MongoDB Atlas Vector Search
Vector search built into the #1 document database
About MongoDB Atlas Vector Search
MongoDB Atlas Vector Search integrates vector similarity search directly into MongoDB's document database platform. It allows developers to perform semantic search and retrieval operations alongside traditional document queries. This unified approach simplifies infrastructure and enables applications such as recommendation systems, AI assistants, and intelligent search platforms. MongoDB Atlas Vector Search combines the flexibility of document databases with the power of vector search.
Key features
Pricing
Common use cases
Common questions about MongoDB Atlas Vector Search
How do I add vector search to MongoDB Atlas Vector Search?
MongoDB Atlas Vector Search includes vector search capabilities through extensions or built-in features. Check the official documentation for installation and configuration instructions.
Should I use MongoDB Atlas Vector Search for vector search?
If you're already using MongoDB Atlas Vector Search, adding vector search can be simpler than introducing a new database. However, dedicated vector databases may offer better performance and features at scale.
What are the main use cases for MongoDB Atlas Vector Search?
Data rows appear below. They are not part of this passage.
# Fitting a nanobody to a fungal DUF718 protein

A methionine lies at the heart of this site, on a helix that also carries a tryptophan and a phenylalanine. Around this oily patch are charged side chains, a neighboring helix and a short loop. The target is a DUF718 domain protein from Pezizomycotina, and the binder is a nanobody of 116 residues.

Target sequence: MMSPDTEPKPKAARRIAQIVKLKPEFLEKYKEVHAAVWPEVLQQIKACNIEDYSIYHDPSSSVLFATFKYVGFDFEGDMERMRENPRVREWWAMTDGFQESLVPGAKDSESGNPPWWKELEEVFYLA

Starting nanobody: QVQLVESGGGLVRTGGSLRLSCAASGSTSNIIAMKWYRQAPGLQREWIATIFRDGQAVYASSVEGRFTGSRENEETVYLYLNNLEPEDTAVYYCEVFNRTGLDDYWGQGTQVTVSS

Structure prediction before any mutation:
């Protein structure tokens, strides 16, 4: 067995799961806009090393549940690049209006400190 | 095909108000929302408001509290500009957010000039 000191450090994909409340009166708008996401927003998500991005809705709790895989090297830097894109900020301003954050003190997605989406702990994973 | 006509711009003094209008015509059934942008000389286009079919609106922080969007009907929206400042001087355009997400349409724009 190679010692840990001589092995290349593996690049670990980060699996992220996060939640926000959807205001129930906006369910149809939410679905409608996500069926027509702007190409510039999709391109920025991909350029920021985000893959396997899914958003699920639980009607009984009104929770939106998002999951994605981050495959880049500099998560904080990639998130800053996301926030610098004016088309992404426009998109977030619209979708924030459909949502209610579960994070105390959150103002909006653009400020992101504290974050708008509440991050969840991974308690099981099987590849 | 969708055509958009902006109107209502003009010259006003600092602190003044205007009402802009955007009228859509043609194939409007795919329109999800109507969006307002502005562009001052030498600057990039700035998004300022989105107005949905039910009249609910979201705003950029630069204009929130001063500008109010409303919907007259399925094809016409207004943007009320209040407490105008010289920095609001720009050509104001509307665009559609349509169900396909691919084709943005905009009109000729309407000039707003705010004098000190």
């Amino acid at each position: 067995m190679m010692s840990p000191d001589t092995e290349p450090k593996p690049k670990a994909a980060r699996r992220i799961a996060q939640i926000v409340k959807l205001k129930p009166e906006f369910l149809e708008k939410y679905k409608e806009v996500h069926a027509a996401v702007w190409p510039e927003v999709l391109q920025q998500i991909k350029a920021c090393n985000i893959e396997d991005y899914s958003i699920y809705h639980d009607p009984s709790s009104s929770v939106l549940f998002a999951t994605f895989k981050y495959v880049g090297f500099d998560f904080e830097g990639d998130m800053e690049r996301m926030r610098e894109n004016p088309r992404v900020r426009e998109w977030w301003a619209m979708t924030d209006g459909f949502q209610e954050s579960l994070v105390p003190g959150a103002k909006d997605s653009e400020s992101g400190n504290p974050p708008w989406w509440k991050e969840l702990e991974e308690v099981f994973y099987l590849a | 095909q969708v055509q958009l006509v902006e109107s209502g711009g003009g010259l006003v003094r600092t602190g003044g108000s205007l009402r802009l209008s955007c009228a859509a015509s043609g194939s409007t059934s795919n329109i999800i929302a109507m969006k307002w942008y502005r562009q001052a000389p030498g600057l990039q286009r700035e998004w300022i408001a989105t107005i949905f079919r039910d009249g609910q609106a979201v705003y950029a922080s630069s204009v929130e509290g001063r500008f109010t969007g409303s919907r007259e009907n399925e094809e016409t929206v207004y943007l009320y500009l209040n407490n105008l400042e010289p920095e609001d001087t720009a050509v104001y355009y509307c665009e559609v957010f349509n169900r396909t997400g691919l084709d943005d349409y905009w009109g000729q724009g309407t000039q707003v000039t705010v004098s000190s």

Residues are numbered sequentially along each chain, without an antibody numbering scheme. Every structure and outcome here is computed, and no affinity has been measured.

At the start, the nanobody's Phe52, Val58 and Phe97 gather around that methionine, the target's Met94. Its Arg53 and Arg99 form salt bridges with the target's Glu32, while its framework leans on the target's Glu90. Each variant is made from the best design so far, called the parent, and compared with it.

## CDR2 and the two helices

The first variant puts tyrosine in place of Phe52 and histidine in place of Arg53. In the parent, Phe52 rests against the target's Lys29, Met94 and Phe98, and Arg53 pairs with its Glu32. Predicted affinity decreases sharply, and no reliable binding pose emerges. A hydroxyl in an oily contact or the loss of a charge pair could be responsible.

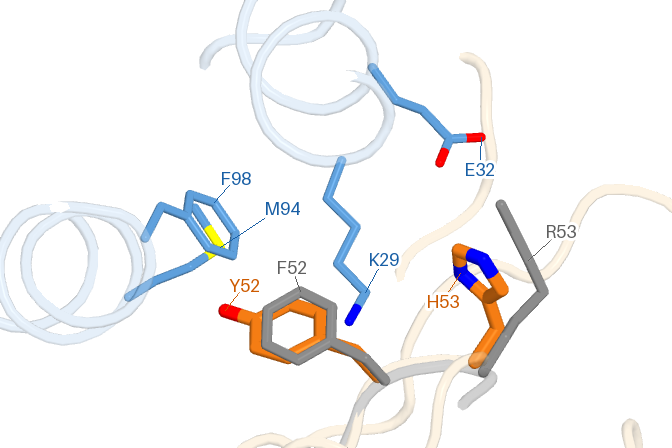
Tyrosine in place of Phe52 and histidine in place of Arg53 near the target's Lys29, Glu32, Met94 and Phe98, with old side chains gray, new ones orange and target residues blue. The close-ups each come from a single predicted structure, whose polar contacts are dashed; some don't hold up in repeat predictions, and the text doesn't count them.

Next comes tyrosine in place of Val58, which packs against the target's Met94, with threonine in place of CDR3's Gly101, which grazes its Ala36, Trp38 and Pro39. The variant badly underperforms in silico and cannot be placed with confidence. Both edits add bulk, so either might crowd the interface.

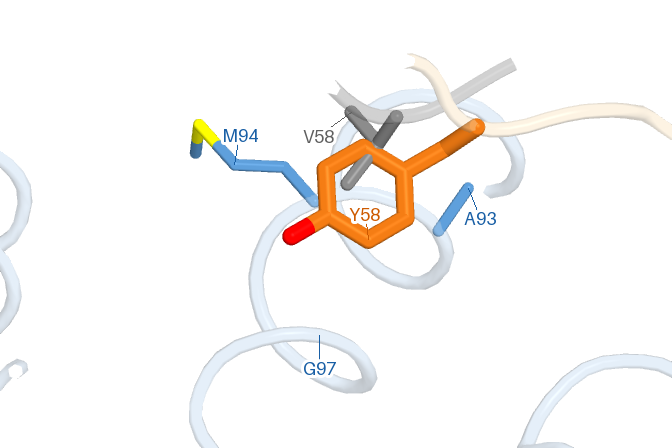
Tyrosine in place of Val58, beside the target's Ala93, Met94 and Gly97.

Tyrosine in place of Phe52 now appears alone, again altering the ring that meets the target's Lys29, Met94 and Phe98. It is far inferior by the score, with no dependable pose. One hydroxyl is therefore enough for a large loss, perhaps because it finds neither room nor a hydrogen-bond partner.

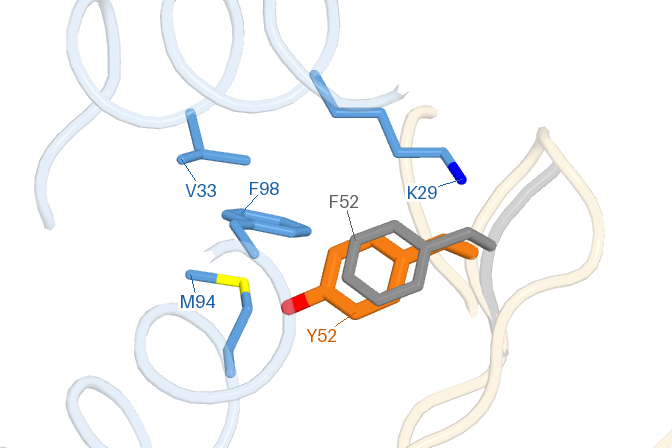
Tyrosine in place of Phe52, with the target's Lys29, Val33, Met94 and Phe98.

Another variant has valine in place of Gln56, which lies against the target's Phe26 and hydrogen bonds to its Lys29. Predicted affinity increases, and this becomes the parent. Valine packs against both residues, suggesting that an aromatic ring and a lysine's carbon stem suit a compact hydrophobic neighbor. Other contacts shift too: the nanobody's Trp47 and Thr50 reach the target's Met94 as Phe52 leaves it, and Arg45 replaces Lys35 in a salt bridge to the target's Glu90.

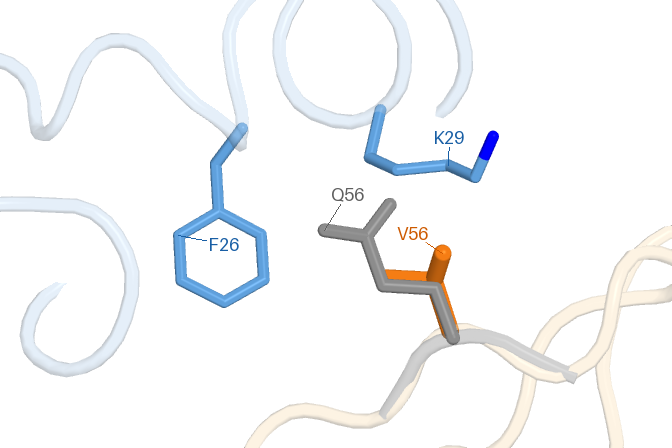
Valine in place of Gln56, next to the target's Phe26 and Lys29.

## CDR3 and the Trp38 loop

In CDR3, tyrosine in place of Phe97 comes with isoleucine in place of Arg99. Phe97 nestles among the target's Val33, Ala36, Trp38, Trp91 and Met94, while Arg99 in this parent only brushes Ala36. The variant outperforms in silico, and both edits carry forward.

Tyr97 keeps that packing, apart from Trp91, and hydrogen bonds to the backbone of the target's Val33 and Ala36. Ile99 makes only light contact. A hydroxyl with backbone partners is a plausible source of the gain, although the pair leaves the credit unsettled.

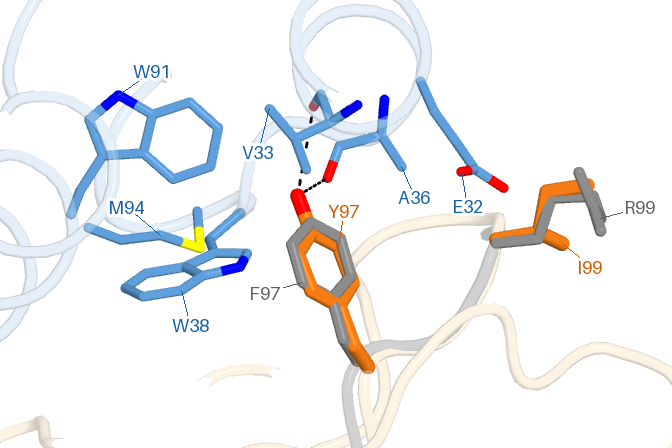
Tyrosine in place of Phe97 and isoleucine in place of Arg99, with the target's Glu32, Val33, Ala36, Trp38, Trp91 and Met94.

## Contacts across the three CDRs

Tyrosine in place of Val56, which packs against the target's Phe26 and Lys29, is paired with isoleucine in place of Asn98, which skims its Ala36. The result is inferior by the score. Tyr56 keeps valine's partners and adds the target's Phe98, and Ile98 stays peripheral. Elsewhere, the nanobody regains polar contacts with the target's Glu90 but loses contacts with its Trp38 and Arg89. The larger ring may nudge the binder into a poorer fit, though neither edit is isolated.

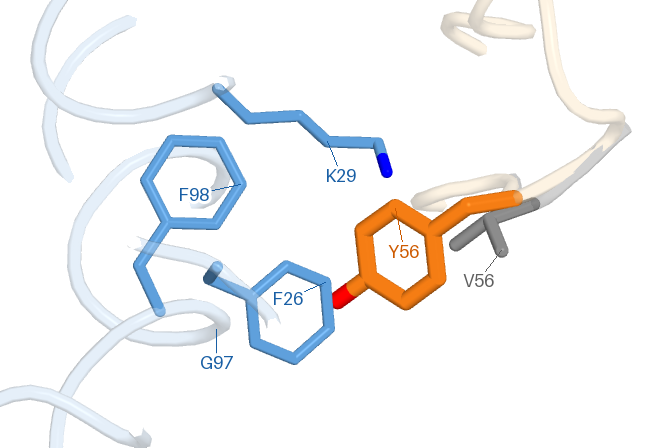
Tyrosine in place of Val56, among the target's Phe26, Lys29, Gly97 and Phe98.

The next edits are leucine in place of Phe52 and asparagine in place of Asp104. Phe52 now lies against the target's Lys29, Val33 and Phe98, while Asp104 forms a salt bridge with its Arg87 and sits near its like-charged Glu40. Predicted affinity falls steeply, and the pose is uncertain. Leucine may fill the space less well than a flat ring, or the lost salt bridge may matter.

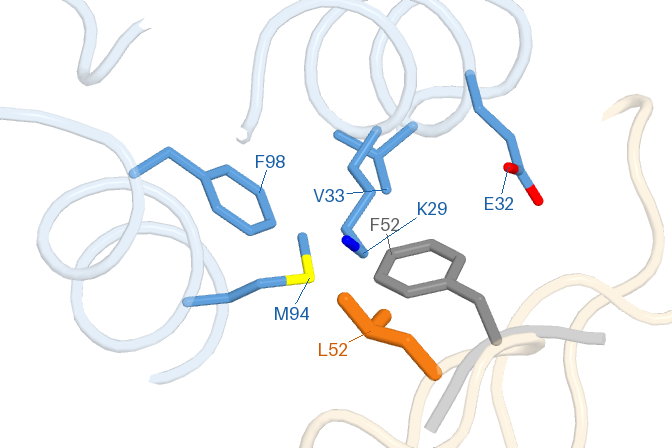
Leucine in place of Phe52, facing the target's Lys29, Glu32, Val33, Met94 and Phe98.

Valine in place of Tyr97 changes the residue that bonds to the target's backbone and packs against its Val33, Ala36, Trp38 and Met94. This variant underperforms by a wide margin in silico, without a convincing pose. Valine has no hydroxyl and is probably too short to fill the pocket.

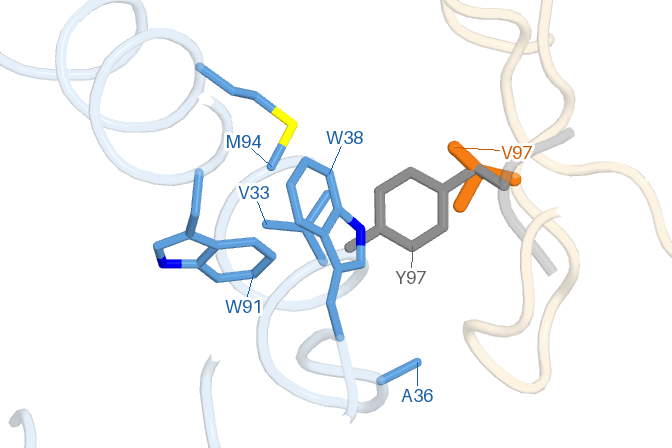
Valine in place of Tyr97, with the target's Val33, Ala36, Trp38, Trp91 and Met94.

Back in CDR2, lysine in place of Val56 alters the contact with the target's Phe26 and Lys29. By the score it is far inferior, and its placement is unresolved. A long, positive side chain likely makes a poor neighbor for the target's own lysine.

MongoDB Atlas Vector Search is commonly used for semantic search in existing apps, e-commerce recommendations, content discovery, and similar applications requiring semantic similarity search.
Does MongoDB Atlas Vector Search integrate with popular AI tools?
Most vector databases integrate with LangChain, LlamaIndex, and popular embedding providers. Check the MongoDB Atlas Vector Search documentation for specific integration guides and examples.
Comparisons featuring MongoDB Atlas Vector Search
Not sure if MongoDB Atlas Vector Search is right for you?
Compare it side-by-side with other vector databases to find the best fit for your project.